Provided data.
[Start of Attachment]

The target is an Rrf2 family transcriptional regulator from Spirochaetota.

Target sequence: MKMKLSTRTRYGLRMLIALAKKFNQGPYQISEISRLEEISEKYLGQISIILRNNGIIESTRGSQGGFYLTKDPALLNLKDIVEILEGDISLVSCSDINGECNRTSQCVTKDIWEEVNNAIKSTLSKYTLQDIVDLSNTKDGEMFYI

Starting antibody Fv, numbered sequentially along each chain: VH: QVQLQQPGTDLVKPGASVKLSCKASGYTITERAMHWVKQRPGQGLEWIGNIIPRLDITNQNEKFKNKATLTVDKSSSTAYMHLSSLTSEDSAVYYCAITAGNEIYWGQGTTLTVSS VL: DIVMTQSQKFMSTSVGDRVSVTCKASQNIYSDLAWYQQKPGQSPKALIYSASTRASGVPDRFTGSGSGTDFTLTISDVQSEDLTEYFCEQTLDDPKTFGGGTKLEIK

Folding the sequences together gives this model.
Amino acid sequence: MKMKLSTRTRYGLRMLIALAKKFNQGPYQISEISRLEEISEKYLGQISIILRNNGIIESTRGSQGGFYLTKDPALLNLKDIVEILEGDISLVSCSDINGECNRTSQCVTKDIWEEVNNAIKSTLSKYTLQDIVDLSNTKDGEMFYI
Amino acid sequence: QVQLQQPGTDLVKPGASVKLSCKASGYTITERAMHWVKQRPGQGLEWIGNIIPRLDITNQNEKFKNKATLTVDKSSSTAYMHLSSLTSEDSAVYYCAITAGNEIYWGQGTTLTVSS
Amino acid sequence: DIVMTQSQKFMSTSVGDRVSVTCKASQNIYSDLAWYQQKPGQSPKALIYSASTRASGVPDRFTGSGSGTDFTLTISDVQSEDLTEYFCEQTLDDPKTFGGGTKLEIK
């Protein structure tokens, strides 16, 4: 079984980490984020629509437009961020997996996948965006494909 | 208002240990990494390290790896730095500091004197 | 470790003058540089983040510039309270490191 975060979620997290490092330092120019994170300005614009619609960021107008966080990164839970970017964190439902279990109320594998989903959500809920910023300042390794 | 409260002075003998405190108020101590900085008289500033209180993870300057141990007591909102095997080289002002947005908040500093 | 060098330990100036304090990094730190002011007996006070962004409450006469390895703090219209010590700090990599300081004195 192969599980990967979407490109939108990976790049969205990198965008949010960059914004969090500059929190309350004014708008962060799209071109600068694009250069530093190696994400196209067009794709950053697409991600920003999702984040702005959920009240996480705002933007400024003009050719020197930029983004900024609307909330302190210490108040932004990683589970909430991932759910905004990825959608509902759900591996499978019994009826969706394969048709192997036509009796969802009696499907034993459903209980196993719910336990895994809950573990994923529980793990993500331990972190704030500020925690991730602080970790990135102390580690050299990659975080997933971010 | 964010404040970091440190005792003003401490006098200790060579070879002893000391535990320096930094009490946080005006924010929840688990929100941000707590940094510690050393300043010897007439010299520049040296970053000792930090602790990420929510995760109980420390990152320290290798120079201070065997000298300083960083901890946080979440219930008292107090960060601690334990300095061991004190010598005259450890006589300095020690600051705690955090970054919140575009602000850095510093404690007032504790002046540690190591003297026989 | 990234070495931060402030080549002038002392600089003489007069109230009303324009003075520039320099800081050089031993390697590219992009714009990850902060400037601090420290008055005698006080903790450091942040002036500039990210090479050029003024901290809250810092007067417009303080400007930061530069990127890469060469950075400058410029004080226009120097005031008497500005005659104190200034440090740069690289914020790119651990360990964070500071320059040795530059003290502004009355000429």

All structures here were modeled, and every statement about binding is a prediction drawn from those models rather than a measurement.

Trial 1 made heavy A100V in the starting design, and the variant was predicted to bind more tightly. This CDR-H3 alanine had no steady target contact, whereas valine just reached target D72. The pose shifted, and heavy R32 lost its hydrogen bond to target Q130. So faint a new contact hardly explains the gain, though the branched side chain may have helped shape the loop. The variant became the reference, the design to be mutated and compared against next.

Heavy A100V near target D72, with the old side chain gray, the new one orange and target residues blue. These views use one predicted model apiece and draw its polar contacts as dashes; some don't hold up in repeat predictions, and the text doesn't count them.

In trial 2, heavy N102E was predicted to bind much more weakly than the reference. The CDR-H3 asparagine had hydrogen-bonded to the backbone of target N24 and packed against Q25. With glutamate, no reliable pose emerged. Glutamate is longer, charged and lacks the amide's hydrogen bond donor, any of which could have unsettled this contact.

[End of Attachment]
[Start of Attachment]

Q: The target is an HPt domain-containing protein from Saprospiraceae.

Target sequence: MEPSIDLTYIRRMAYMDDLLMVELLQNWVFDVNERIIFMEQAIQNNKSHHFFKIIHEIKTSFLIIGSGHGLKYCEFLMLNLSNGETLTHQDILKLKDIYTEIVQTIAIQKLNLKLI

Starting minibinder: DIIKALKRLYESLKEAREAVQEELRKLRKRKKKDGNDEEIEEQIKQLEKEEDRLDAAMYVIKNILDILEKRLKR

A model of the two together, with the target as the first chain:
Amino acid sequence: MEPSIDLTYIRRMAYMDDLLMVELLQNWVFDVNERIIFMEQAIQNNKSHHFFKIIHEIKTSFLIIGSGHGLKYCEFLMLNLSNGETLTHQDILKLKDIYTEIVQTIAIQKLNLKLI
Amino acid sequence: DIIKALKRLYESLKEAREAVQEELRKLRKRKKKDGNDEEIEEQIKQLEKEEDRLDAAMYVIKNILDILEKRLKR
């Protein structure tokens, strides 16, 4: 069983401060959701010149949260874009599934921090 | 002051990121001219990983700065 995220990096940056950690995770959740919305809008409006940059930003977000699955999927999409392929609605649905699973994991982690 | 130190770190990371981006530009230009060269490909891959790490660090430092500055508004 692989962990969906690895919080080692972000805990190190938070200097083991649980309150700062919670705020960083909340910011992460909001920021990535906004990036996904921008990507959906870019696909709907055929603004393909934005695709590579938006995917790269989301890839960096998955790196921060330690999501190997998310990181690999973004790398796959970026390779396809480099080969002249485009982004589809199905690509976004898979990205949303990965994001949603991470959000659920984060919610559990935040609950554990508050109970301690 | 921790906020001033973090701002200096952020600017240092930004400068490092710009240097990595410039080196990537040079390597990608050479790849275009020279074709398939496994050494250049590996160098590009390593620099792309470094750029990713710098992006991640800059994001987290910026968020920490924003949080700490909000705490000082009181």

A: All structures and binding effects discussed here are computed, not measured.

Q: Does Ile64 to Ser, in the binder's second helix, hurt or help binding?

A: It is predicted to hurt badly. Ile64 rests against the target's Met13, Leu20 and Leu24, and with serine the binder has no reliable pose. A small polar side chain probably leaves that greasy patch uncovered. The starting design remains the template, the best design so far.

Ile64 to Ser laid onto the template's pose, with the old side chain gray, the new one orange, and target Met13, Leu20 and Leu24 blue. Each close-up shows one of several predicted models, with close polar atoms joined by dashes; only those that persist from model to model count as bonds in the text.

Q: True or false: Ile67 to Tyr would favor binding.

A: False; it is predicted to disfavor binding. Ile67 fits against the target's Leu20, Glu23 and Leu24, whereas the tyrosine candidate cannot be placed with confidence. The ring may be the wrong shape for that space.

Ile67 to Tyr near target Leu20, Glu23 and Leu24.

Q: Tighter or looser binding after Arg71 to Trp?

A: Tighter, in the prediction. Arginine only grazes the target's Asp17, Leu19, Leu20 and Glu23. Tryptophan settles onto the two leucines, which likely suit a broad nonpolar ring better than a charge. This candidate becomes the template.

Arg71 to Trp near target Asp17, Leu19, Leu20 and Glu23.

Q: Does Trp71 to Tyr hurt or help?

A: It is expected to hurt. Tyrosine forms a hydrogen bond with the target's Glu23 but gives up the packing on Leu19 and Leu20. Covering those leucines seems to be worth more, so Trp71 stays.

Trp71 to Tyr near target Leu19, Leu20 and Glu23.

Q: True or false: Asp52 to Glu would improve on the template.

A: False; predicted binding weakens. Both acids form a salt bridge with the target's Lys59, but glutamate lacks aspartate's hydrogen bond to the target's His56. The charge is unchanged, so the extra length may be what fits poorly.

[End of Attachment]
[Start of Attachment]

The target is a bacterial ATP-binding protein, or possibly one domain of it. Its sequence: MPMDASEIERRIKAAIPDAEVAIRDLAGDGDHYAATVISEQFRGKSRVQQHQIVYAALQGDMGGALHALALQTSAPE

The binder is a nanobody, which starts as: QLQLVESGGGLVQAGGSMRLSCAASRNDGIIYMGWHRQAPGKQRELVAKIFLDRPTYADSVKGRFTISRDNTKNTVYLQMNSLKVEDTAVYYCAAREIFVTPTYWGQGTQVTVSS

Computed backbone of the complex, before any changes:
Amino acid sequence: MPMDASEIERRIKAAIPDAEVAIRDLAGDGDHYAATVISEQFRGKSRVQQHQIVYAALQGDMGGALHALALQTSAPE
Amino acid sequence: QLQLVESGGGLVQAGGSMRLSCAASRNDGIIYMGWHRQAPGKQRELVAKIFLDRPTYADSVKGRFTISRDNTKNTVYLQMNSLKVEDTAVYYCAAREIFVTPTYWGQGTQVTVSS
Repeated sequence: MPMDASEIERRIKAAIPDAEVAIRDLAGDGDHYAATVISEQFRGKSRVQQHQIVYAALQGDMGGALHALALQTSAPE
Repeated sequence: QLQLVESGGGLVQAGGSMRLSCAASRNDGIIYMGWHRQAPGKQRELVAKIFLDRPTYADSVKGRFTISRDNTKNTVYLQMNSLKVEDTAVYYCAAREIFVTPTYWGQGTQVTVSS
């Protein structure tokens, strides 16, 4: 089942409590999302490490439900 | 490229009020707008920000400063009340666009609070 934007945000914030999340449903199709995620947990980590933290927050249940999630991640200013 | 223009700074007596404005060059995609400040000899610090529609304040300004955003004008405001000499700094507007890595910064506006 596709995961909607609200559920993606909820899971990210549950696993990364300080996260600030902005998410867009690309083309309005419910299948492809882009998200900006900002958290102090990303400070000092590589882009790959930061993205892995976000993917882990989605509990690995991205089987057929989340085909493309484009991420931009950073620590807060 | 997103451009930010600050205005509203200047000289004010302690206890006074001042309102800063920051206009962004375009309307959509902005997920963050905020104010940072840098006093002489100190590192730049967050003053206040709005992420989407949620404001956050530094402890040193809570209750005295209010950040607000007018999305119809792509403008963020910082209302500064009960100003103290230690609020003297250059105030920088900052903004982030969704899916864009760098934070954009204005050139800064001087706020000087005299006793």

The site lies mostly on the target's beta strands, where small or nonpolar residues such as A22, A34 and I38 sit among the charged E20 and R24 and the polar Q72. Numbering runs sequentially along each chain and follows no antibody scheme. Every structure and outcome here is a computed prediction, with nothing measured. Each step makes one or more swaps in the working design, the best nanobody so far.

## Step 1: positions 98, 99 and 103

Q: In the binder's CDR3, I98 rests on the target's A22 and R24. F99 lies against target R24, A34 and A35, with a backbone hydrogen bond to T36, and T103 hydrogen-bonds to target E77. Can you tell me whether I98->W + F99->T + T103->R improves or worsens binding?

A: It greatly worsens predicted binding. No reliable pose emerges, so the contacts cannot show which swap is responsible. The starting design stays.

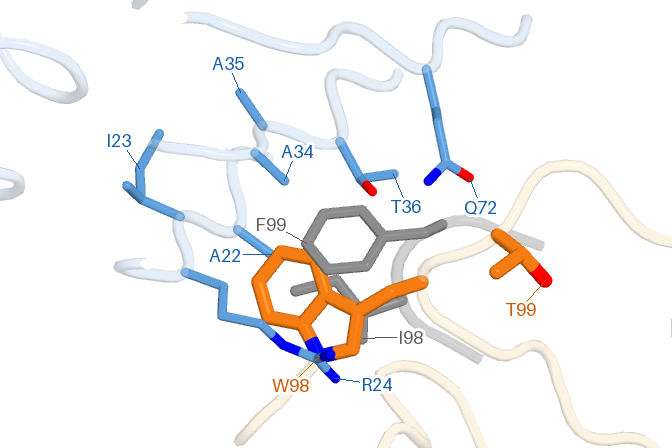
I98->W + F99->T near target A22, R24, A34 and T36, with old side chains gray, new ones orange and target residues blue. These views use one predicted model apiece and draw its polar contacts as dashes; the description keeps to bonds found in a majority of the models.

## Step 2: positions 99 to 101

[End of Attachment]

Your goal. Look above and copy only the lines from the one holding "A: It greatly" to the one holding "## Step 2: positions 99 to 101", both included, exactly, minus the pictures.

Result of this task.
A: It greatly worsens predicted binding. No reliable pose emerges, so the contacts cannot show which swap is responsible. The starting design stays.

I98->W + F99->T near target A22, R24, A34 and T36, with old side chains gray, new ones orange and target residues blue. These views use one predicted model apiece and draw its polar contacts as dashes; the description keeps to bonds found in a majority of the models.

## Step 2: positions 99 to 101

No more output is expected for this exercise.